As a man who once lost both family and fortune through his own poor choices, I know the weight of personal responsibility can be difficult to bear. I also know there is simply no other way to succeed than to become personally responsible for your own health and happiness. This book describes a reliable, 7-Step method for you to improve any unwanted behavior. It can be used to break bad habits, overcome addictions, achieve personal goals…anywhere there are mental barriers to success, it can help you find your way.
While the development of this method was several years in the making, with
contributions from too many people to credit, there is one experience worth mentioning for the sake of anyone still struggling...
Once, while attending a private seminar, I observed a curious interaction between a
skilled psychologist and a well-known celebrity. The psychologist was considered an expert on human behavior who had helped many different people overcome their addictions. The celebrity was a young and famous actor, looking to overcome his alcoholism. While each of them was clearly motivated to stop the young man’s drinking, it was obvious to me there was one thing standing in their way. A story. Specifically, a story the young man had convinced himself was true. His story was that nobody could ever help or understand him, unless they knew exactly what he was going through.
After refuting all possible lines of help, the young man finally jumped up and yelled “Have YOU ever had a drinking problem?” When the psychologist responded “No” the young man decided that proved his point exactly. Angrily, he get up and left the room. Of
course, by that time there was nothing more anyone else could do. The young man was certain he was right. Unfortunately, desperately needing to protect the certainty of his convictions prevented all further communication with other people. People who could see things he simply wasn't seeing.
Many years later, when I finally began to write this book, I had to make a decision
about the amount of personal detail to include. I knew I would have to weigh the value of my family’s privacy, against the value of whatever I had to say and my ability to communicate those things effectively. I also knew that many readers would be starting from a similar place that young man was in. Unable to move forward without a clear answer to the real unspoken question “Can I really trust you?”
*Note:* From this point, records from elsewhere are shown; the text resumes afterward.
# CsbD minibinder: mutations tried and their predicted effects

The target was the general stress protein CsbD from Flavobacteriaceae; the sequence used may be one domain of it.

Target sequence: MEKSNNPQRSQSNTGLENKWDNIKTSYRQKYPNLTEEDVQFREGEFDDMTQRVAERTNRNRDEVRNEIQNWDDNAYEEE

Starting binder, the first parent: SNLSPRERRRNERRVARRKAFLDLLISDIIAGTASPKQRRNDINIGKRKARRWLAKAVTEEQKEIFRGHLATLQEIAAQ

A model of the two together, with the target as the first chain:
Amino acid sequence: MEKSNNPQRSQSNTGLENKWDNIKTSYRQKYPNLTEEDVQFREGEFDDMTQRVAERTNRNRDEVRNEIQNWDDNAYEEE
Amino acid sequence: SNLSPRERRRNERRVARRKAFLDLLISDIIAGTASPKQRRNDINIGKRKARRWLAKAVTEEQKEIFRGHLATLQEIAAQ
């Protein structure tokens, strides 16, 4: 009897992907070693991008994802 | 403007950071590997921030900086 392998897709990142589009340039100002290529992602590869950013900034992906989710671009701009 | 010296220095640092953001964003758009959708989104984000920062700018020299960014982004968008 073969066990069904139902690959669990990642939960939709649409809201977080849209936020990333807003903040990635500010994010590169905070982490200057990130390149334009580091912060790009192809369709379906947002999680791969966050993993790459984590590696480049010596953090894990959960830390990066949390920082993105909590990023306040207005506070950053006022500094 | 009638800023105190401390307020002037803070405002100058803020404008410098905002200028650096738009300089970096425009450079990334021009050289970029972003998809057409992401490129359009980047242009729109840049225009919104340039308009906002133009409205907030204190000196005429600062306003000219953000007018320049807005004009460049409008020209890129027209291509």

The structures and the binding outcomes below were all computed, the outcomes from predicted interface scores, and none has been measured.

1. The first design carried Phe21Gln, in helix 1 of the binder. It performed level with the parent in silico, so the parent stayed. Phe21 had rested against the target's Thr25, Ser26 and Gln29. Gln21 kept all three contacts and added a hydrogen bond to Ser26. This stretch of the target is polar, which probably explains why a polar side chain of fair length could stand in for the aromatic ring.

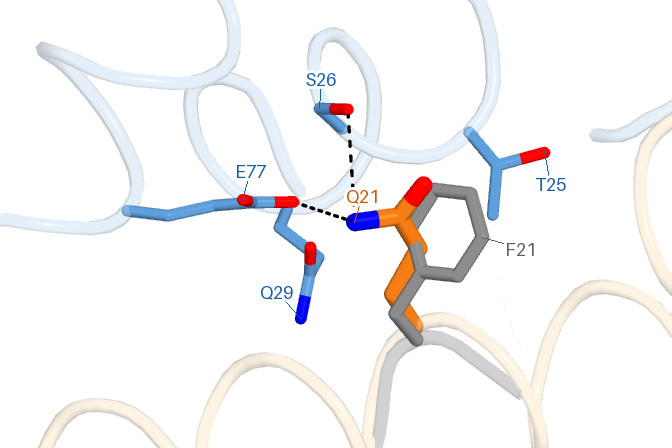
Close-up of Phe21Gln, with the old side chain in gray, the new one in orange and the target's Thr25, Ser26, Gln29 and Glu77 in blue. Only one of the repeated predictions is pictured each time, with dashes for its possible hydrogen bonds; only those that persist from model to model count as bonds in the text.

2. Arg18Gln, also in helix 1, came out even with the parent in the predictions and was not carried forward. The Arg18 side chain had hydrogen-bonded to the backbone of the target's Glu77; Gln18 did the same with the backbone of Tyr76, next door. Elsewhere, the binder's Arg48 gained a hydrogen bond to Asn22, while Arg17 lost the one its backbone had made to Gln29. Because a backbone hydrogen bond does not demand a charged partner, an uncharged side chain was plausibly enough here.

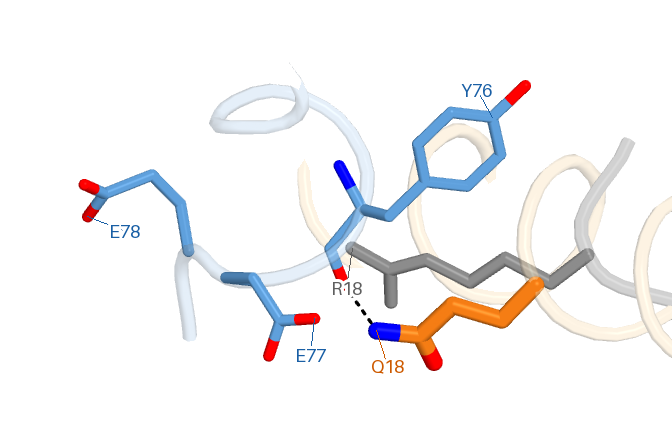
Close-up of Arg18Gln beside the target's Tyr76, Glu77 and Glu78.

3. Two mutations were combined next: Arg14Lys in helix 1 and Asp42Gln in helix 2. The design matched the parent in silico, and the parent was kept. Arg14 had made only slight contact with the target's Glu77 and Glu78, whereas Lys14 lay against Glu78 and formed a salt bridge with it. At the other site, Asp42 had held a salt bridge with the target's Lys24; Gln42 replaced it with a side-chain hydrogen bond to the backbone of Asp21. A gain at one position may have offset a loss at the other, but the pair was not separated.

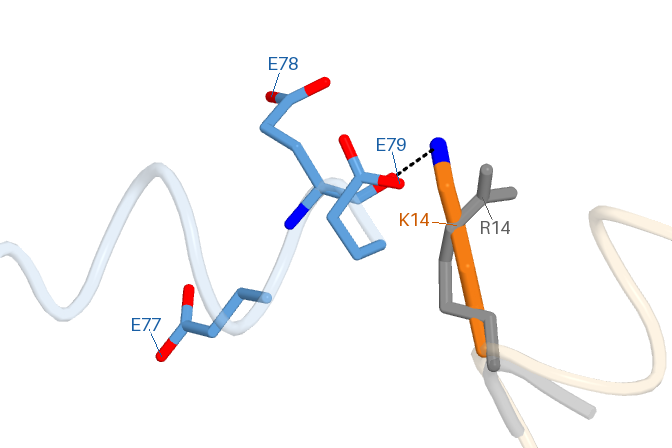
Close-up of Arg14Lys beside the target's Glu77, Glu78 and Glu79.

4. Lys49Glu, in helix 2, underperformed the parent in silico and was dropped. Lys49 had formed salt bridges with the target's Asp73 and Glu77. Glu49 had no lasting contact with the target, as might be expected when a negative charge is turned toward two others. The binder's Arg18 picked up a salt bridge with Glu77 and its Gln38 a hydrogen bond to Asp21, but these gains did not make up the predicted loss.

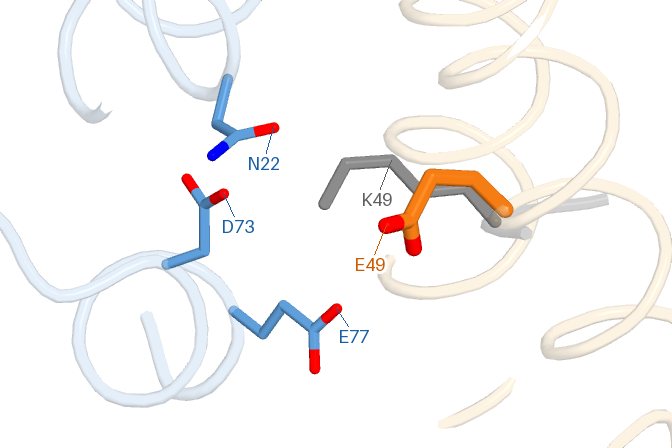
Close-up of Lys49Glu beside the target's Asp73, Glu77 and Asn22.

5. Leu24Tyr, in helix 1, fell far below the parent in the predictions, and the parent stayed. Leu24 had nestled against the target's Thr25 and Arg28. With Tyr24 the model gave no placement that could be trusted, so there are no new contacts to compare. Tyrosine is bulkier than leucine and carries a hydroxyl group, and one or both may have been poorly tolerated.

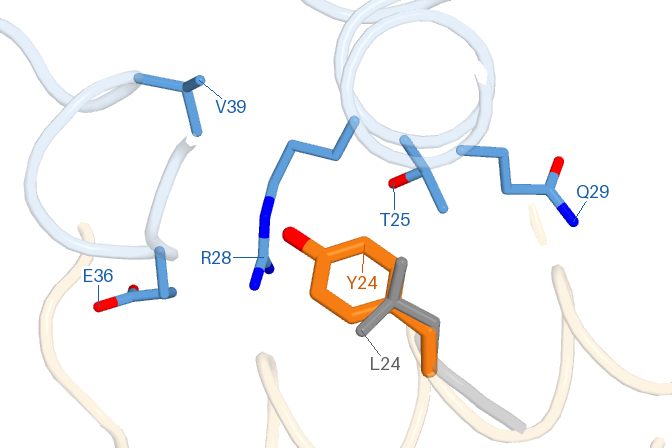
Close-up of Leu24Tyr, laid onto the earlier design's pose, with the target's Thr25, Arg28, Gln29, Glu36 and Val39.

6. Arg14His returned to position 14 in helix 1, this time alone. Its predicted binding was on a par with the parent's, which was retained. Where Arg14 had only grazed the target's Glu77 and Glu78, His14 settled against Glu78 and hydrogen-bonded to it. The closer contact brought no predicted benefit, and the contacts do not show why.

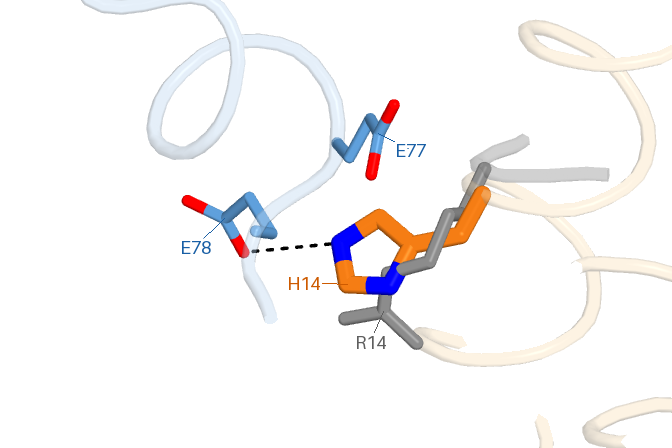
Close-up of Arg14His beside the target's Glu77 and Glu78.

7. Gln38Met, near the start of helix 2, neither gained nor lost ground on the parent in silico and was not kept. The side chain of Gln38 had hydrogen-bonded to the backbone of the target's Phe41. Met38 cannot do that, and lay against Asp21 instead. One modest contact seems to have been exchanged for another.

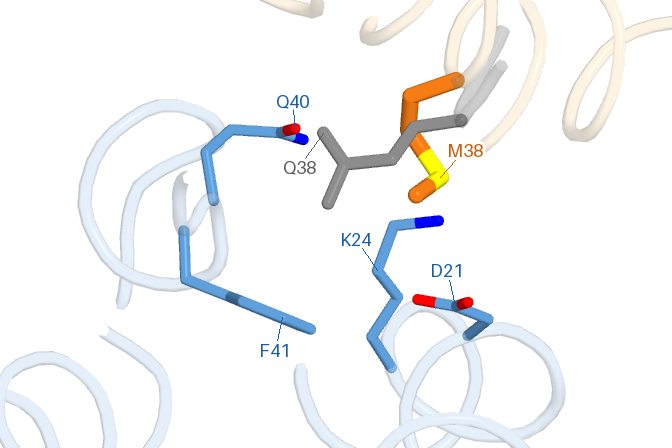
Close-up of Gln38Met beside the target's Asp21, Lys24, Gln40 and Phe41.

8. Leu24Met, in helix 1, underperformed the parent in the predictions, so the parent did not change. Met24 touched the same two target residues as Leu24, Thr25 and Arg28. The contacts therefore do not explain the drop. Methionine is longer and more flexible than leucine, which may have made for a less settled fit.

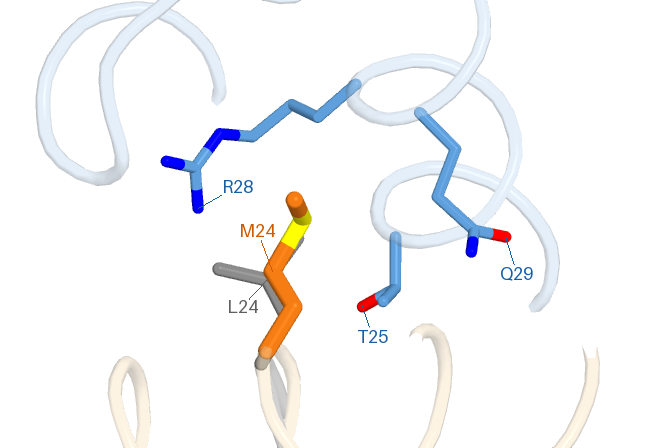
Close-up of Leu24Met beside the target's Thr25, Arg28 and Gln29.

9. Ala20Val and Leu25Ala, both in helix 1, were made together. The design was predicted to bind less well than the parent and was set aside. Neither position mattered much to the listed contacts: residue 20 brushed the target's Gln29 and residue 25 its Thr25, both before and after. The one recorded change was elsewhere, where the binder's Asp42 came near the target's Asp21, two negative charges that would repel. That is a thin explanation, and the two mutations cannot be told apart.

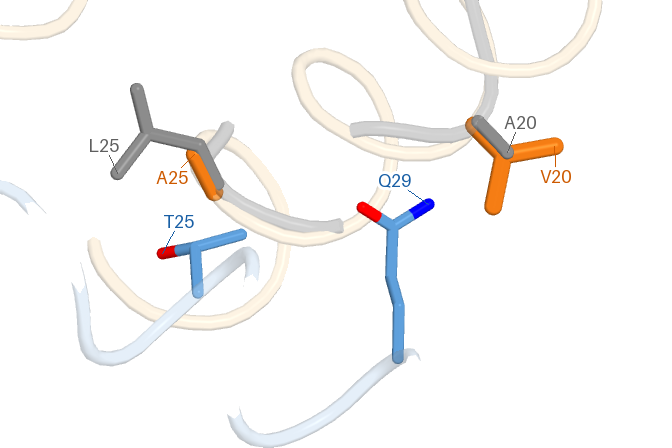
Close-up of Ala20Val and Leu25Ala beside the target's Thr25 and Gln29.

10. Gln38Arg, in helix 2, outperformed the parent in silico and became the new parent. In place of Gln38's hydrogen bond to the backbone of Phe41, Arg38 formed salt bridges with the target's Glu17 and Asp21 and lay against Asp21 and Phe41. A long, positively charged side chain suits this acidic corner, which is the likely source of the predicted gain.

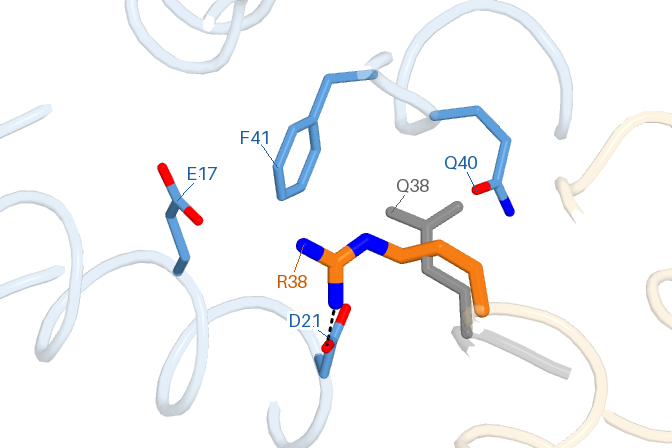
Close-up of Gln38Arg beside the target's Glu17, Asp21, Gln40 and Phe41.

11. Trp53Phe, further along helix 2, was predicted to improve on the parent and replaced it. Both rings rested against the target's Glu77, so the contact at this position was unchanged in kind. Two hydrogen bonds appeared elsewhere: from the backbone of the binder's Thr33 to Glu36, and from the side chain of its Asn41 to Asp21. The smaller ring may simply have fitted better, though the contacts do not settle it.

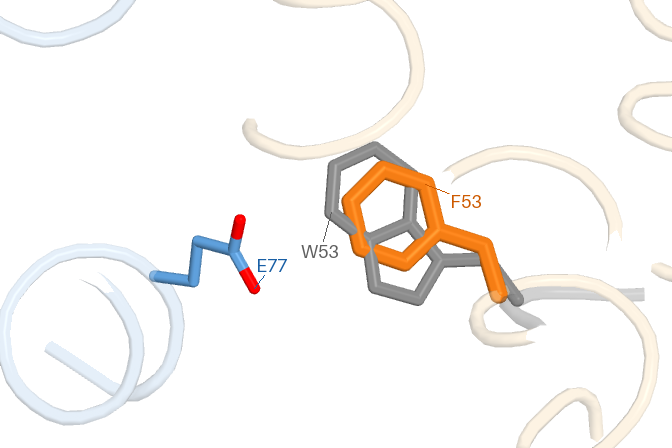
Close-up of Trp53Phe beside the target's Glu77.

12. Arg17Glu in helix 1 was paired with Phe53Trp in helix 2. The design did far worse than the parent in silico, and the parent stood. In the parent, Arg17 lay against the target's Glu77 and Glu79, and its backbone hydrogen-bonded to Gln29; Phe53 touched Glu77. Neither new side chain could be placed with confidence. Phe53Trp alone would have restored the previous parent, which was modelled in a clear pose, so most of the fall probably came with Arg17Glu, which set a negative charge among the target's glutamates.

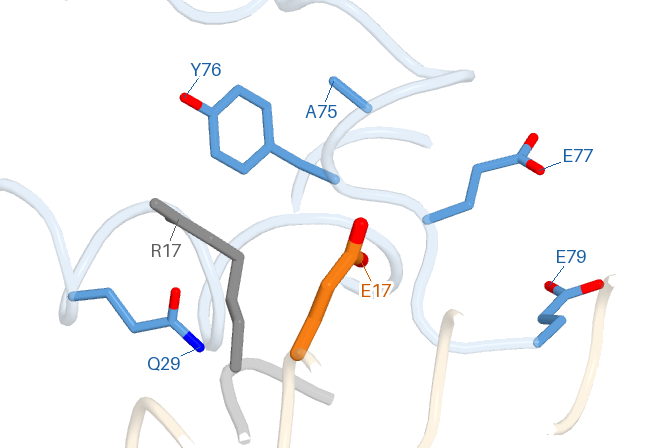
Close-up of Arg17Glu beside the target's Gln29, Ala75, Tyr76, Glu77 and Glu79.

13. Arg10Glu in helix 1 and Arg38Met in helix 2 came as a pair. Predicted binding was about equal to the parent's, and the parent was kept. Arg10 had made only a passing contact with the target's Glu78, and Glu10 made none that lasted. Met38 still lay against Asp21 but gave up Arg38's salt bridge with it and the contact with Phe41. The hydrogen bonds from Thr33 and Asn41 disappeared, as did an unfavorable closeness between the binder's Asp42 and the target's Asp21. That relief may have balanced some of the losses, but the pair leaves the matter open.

If you are ready to face an addiction, here is your essential challenge: To get back to
a place of trust. Trust in yourself, trust in someone else, trust in your higher power, whatever it may be that will help you go the distance. Have a look for yourself and see if that makes sense. What might trust have to do with the solution to your current problem? At the very least, in order to be free of an unhealthy situation, you must have the ability to trust your own judgment and confidently stick with your decisions. The challenge ahead of me is to show you how to do that. As I have already done it for myself and many other people, in this book I have
decided the best course of action is to go ahead and tell you something of my own story while guiding you through the process.
I have chosen to demonstrate each of the 7 steps by using either personal or professional examples of various people who, using the principles in my book, have conquered their addictions. At the very least, this will present solid evidence for you to confidently assess the information provided. It will also give you assurance that I can relate to where you are coming from. Once that is out of the way, once you know that you can trust both yourself and me at least a little bit, then we can focus on getting you where you truly want to be.
Speaking from personal experience, I can tell you there is a chance that your
decision to heal may actually anger, hurt or offend some of your friends and family. That will offer you some clues about who you can trust to help you. Who has your best interest in mind, and who would rather keep you down for reasons of their own. As you become stronger within yourself and start setting boundaries for how you want to be treated, people who have grown accustomed to seeing you a certain way may not like the changes you are making. At the same time, other people may surprise you with the amount of love, support and encouragement they have to offer for you.
Either way, there is no point being a victim of anyone’s fears and desires. Especially
your own. Now it is time to find your way. To figure out how to clearly assess your options, determine a healthy course of action, and confidently stick with your decisions.